The Supreme Court, however, denied the petition for certiorari. By doing so, and denying review of seven other appeals relating to patent eligibility, the Court demonstrated that it is not currently interested in drawing a distinguishing line or providing further guidance.
As a result, those seeking to patent diagnostic methods must think critically and focus effort on emphasizing unconventional and non-routine steps when drafting, prosecuting, or defending the patent eligibility of diagnostic methods in the U.S. or employ alternative strategies for protecting their innovations.

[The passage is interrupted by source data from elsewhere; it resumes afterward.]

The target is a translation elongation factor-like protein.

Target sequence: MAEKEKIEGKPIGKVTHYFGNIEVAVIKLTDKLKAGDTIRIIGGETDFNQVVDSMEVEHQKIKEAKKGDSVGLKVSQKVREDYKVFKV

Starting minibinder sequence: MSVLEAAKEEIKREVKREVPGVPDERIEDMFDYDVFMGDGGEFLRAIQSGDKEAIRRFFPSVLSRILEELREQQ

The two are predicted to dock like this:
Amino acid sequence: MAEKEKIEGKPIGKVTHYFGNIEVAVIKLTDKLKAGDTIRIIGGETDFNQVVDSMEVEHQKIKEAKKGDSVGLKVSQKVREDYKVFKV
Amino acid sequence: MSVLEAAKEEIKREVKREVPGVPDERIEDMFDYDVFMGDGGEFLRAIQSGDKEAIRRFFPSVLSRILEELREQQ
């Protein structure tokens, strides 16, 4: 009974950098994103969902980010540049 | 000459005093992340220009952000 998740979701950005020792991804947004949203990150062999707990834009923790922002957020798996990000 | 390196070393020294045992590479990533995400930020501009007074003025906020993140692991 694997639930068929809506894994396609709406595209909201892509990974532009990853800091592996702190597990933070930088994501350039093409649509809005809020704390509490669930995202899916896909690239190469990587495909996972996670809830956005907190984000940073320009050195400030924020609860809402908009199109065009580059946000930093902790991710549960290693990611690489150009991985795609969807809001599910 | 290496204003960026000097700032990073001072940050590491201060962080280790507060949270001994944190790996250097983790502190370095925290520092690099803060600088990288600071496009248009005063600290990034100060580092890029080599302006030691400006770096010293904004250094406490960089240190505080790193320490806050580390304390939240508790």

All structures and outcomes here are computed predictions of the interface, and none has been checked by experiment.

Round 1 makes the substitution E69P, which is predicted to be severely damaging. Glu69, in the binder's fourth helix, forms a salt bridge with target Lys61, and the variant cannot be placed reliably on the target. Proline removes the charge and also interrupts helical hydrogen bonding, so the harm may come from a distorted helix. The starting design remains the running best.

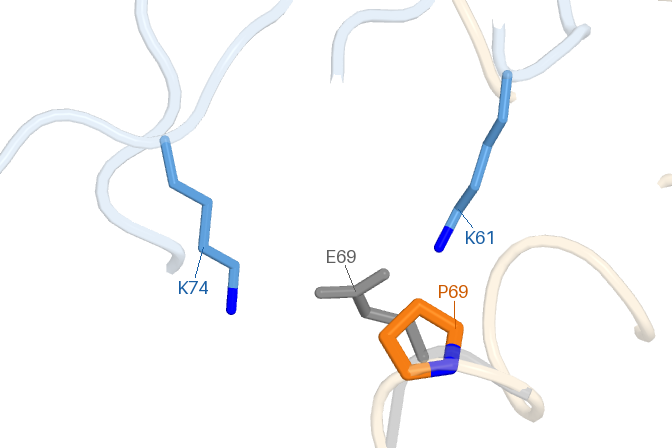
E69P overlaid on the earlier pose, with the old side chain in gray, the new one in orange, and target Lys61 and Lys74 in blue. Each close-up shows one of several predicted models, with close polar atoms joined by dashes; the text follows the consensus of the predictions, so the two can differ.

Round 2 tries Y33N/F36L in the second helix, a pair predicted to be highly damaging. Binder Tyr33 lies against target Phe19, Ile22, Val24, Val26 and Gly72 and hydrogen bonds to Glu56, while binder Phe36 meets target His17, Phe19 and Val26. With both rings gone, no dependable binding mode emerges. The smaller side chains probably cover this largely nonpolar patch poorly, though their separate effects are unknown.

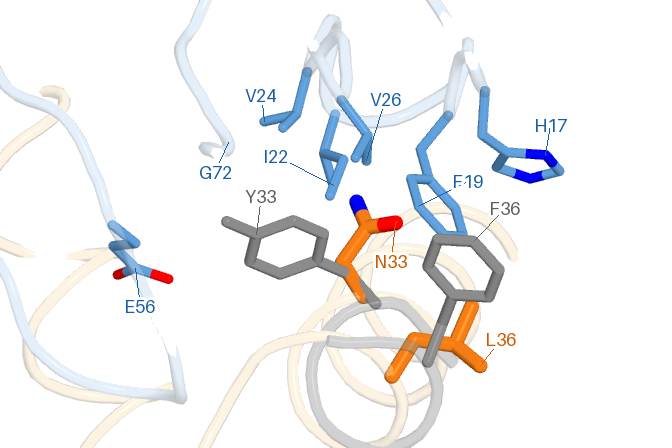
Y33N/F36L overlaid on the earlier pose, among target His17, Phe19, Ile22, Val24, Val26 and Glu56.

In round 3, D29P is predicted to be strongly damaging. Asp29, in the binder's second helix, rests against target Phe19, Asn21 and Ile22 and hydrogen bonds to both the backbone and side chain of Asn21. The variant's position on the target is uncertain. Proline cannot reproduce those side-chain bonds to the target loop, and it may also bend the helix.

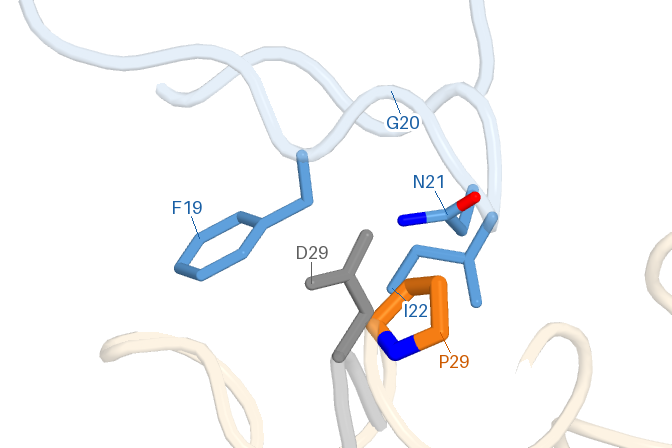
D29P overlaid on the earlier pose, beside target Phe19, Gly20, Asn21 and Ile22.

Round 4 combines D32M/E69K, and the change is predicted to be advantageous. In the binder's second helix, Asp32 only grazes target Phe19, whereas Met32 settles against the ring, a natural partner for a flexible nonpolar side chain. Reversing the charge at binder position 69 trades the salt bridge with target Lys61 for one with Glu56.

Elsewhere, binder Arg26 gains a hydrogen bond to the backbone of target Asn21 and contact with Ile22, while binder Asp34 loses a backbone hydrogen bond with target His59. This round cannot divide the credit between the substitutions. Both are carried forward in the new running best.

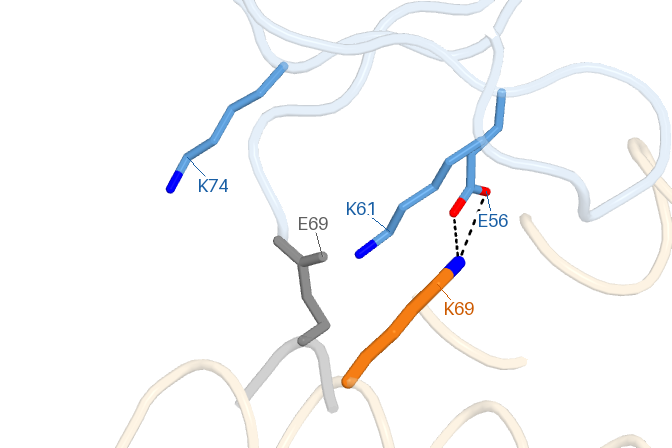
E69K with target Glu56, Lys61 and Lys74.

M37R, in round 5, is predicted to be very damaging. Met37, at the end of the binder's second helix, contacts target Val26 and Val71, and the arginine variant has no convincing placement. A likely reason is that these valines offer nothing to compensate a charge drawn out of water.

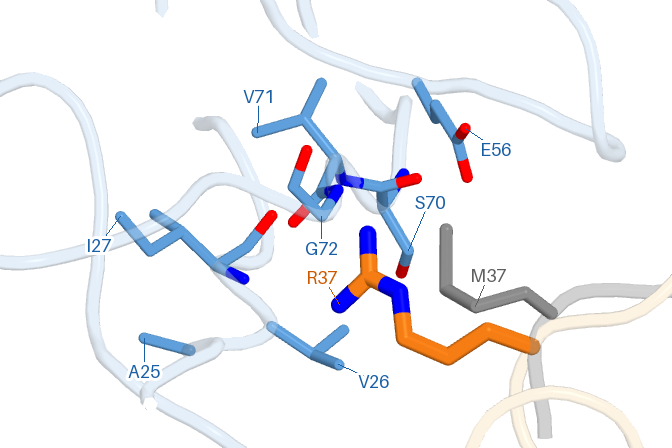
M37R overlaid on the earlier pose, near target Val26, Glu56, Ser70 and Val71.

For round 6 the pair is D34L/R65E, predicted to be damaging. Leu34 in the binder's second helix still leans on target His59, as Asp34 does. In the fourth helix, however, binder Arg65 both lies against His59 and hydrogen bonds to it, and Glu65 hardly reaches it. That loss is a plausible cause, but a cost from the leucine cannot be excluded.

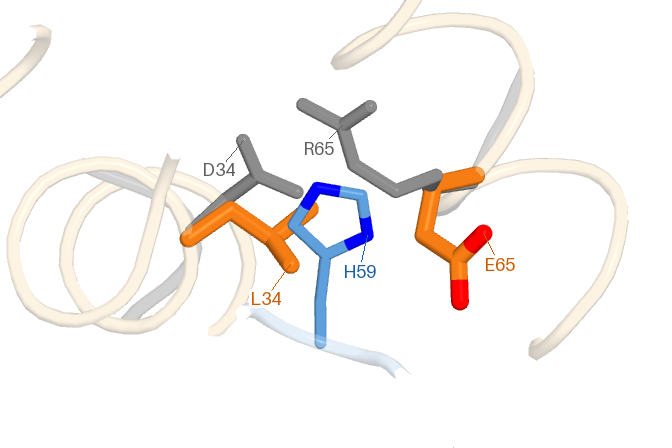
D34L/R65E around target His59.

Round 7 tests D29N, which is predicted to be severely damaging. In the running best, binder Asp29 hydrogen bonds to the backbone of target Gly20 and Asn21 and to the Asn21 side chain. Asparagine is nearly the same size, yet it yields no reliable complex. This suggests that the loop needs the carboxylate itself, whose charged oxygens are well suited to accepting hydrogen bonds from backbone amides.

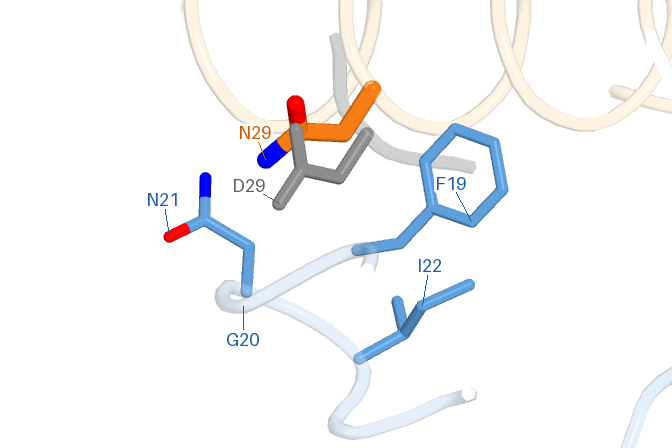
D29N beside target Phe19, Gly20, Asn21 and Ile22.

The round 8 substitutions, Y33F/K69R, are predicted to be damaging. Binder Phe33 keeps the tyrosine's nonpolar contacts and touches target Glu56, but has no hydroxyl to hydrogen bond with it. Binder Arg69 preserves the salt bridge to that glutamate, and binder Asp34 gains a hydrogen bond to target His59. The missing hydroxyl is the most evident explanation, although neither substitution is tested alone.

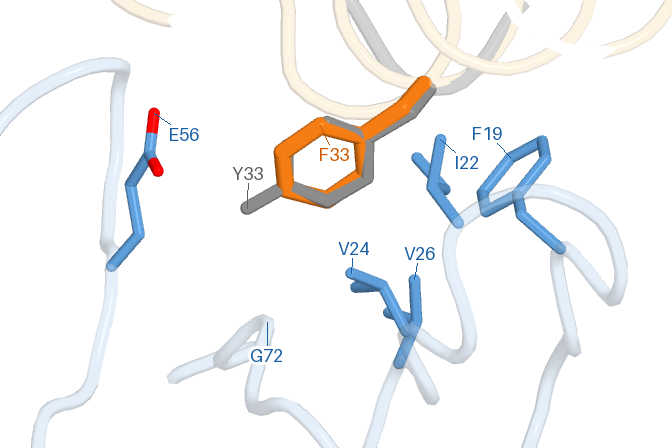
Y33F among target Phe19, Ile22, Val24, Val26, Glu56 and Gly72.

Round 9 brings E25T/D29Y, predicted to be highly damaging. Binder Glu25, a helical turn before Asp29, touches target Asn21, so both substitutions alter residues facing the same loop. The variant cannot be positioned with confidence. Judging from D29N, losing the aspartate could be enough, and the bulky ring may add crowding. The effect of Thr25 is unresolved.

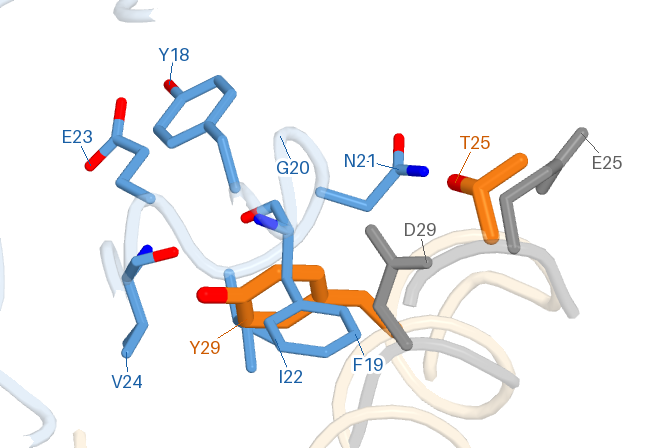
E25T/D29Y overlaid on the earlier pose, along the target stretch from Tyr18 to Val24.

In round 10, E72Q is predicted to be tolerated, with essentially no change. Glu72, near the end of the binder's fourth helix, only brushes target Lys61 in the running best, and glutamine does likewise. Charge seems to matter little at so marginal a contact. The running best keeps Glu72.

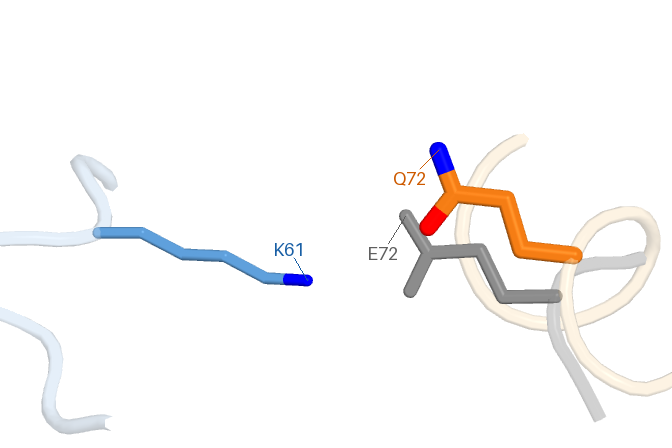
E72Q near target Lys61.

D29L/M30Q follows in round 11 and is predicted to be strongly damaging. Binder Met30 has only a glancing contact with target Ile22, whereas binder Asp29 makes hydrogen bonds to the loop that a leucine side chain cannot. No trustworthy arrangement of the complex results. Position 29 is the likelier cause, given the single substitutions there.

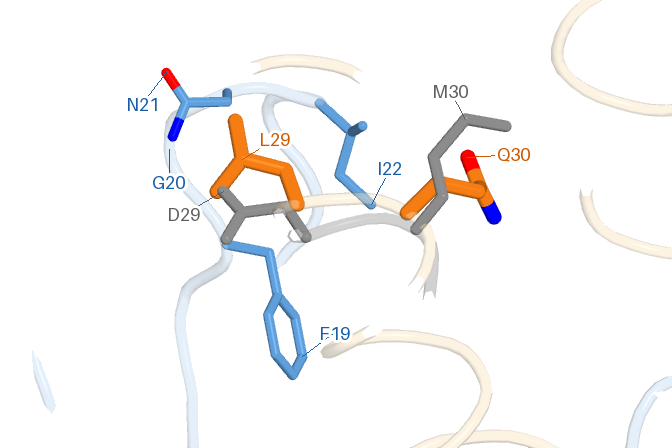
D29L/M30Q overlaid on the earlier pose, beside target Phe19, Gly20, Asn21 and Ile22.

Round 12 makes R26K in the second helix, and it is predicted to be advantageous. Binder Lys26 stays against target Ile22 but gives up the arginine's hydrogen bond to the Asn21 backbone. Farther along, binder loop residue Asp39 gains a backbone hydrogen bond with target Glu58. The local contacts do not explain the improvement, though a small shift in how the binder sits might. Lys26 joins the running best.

Patent Office Steps into the Vacuum
Although the Federal Circuit failed to provide contours to the Court's subject-matter eligibility, the Patent Office has attempted to provide needed clarity. The Patent Office's 2019 Revised Patent Subject Matter Eligibility Guidance distinguishes between broad, general claims that recite nothing more than a judicial exception, and those that are narrow or specific. 84 Fed. Reg. 50 (Jan. 7, 2019). The Guidance articulates the need to evaluate whether a judicial exception is integrated into a practical application. Id. at 54. The Office sought to reframe the question of whether a claim is directed to a judicial exception, like a natural law, into two separate and distinct questions: Does the claim recite a judicial exception? And if it does, does the claim recite additional elements that integrate the judicial exception into a practical application? The goal of this approach is to understand whether a judicial exception is applied, relied on, or used in a manner that imposes a meaningful limitation on the judicial exception. This guidance is helpful for those traversing the Patent Office, but the Patent Office's framework should be viewed skeptically in view of the Federal Circuit's interpretation of Supreme Court precedent. And, for litigants, it should be kept in mind that courts do not typically give deference to PTO guidance documents like this.
The Supreme Court has signaled an unwillingness to revisit the patent eligibility of medical diagnostics and the Federal Circuit has not outlined the contours of diagnostic method patent eligibility. Diagnostic methods that merely recite the observation of a natural law lack patent eligibility in the U.S.
Those seeking to patent diagnostic methods should take care to describe unconventional or non-routine steps. At a minimum, statements in patent applications, during prosecution, or during litigation that may indicate a step is conventional or routine should be avoided as those statements will be used as an admission.
Diagnostic method claims should not be overly broad or at such a high level of generality to recite nothing more than the detection of a natural product. Moreover, independent arguments supporting the patent eligibility of broader, independent claims and narrower, dependent claims may also be presented. Some judges in the Federal Circuit have signaled that narrower, specific claims may be patent eligible. However, it remains to be seen whether such a line is drawn over time.
Patent protection of technology or systems related to a diagnostic method should also be considered. Even if a method of detecting a natural product succumbs to Mayo scrutiny, compositions, products, or devices tailored for detection of the natural product may withstand it.
Finally, consider patent protection outside of the U.S. Although diagnostic method patents may be difficult to obtain or enforce in the U.S., that is not true everywhere. There may be enough incentive to obtain patent coverage elsewhere even if similar coverage in the U.S. is unlikely.